• Action item
Copy all lines in the data that contain the string "MKKNESDEGFRILNEGGDPELITRALVIYASILMEQSGNLDLDADAVIDEFLKLVPLAKEEHREEYKKAFEKRRKQLKKLAQ".

**** Task inputs

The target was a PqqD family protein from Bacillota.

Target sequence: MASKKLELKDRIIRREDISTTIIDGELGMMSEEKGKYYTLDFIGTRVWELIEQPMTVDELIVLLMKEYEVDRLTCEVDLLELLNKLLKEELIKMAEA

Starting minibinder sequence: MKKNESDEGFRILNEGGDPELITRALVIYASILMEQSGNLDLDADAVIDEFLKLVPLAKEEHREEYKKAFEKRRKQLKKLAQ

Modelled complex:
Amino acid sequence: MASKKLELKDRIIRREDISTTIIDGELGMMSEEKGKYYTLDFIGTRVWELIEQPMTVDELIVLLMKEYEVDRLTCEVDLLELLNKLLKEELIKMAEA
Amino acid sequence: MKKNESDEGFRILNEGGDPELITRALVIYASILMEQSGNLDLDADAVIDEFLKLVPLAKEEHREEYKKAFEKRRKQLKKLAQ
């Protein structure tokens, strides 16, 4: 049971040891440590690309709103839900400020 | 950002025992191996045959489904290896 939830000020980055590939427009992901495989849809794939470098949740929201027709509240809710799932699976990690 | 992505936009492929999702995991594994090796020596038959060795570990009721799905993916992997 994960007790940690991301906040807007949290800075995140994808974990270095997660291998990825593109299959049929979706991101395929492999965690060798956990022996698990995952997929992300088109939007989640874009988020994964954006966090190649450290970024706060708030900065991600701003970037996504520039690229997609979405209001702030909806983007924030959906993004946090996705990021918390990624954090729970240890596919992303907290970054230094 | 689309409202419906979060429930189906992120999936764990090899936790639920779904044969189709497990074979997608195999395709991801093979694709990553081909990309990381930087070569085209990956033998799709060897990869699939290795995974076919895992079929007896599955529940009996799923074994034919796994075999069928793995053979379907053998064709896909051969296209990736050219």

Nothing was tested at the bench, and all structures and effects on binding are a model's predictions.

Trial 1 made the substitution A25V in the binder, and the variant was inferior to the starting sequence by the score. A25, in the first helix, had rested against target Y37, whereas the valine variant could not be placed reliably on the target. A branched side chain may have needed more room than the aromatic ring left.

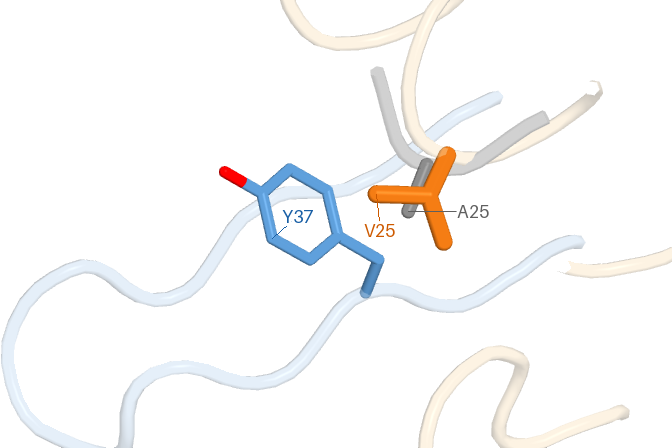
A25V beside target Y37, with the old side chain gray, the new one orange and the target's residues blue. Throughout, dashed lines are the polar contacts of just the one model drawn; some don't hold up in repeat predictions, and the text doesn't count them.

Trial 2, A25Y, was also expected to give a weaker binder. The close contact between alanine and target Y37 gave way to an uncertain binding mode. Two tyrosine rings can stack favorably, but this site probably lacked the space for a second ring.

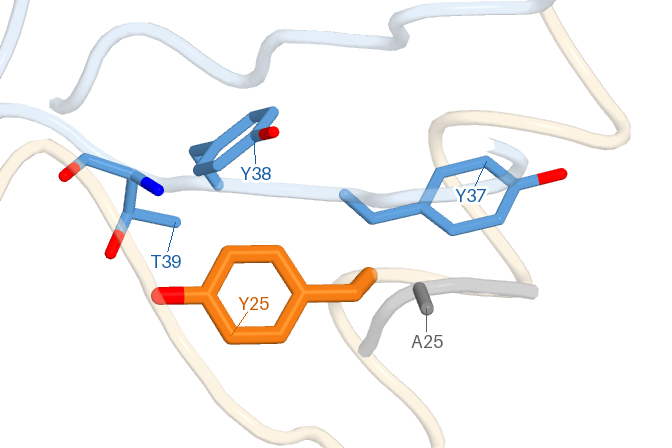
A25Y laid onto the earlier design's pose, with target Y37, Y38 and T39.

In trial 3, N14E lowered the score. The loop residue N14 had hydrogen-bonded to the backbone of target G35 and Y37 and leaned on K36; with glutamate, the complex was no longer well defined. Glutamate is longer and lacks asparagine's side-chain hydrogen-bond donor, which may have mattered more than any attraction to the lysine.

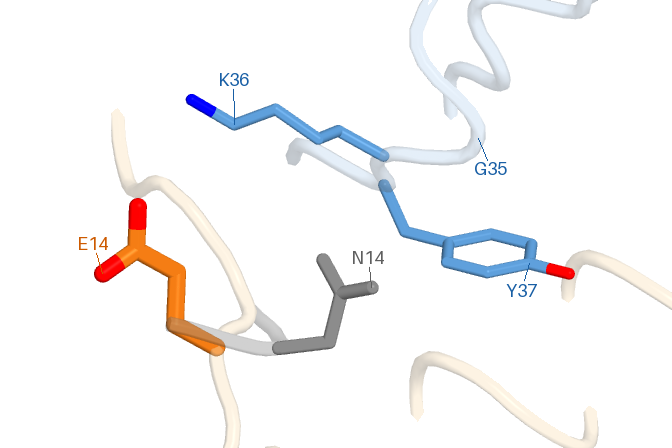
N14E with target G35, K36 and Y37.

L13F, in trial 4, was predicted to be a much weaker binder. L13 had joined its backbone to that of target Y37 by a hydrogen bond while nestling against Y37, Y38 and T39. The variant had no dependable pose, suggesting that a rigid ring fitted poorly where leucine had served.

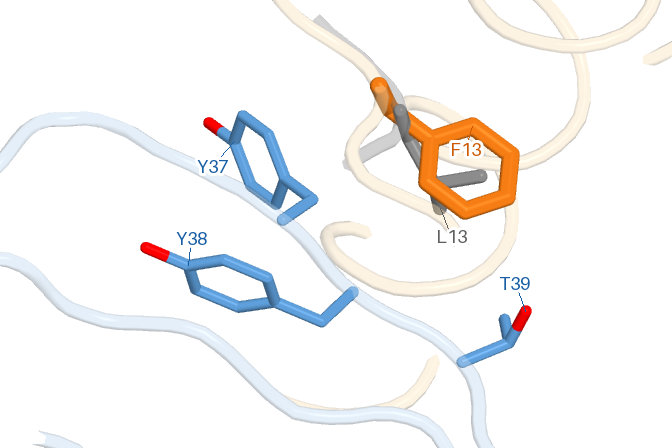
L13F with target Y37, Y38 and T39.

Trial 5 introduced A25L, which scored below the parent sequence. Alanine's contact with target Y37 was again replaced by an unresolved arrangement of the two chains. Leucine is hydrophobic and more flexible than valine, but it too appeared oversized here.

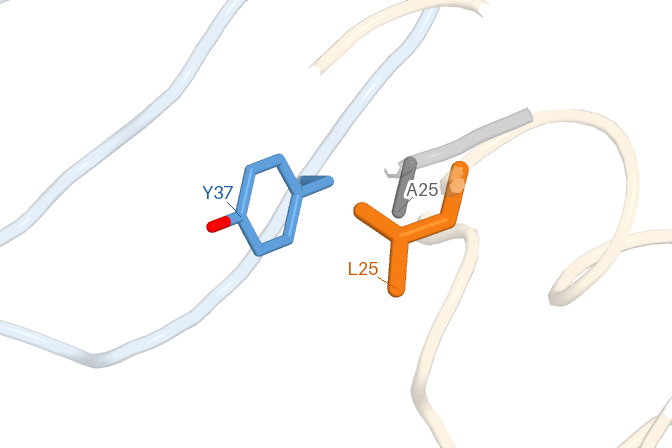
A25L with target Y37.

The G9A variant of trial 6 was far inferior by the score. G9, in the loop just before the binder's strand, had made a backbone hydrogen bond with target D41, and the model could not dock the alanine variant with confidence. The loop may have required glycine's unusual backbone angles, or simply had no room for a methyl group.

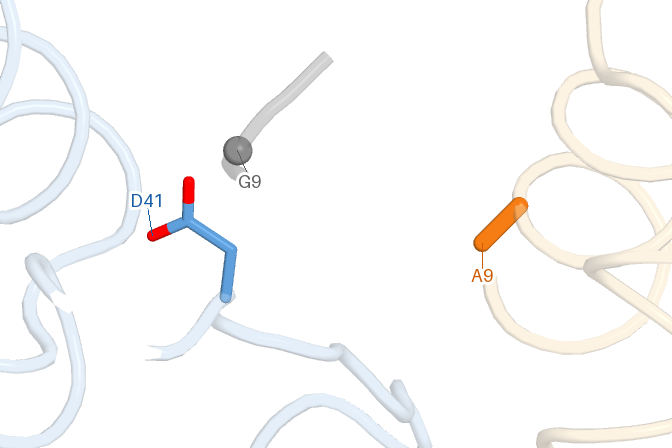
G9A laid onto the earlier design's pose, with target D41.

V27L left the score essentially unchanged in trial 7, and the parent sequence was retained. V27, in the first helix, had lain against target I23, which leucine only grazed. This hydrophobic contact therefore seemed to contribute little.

********
**** Task inputs

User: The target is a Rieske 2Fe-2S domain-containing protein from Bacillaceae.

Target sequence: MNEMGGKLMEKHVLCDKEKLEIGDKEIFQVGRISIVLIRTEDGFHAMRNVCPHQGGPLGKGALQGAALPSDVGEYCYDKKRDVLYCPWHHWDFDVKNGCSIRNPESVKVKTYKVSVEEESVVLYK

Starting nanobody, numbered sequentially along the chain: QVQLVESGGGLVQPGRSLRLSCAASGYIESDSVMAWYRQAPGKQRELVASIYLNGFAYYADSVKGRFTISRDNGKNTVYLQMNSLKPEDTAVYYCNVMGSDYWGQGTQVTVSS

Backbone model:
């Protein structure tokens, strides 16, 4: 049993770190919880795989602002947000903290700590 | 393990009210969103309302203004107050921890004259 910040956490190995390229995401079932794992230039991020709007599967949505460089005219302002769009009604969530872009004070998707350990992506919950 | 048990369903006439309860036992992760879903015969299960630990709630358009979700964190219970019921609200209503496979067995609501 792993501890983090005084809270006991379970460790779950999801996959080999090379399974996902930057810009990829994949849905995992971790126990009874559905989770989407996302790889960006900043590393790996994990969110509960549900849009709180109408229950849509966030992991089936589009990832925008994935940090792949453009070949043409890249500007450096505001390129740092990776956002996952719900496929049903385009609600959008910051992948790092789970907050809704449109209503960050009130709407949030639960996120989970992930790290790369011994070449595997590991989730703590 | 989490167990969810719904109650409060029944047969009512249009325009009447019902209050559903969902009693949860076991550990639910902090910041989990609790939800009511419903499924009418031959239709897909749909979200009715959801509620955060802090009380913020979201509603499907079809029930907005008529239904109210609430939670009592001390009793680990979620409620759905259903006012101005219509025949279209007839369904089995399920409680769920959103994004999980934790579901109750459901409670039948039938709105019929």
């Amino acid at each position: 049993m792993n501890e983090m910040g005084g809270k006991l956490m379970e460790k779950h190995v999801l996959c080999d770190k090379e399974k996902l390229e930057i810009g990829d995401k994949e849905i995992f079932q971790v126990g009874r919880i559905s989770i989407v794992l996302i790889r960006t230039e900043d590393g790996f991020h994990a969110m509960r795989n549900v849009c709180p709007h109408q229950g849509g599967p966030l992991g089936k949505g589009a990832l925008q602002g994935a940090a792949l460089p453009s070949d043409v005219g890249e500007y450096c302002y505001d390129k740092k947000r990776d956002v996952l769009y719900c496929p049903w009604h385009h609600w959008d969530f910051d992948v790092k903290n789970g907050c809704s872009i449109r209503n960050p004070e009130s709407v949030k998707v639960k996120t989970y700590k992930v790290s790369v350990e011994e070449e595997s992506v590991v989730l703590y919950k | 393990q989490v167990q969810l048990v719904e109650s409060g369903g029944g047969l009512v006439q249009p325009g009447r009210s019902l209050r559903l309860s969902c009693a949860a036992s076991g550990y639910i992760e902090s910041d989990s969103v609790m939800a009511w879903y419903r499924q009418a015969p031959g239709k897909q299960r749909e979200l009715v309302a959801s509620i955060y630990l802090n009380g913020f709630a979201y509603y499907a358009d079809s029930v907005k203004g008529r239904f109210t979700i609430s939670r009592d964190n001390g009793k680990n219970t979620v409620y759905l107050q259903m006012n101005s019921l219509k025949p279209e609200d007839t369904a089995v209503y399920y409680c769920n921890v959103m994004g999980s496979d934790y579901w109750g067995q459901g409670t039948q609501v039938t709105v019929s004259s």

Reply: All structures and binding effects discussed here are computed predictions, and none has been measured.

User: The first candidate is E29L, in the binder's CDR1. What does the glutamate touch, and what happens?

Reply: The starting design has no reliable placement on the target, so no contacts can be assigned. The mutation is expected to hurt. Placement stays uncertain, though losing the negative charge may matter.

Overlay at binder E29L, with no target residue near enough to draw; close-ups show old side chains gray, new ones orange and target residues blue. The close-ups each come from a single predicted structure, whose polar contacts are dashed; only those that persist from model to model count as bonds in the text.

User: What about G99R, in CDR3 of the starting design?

********

• Task solution
Starting minibinder sequence: MKKNESDEGFRILNEGGDPELITRALVIYASILMEQSGNLDLDADAVIDEFLKLVPLAKEEHREEYKKAFEKRRKQLKKLAQ
Amino acid sequence: MKKNESDEGFRILNEGGDPELITRALVIYASILMEQSGNLDLDADAVIDEFLKLVPLAKEEHREEYKKAFEKRRKQLKKLAQ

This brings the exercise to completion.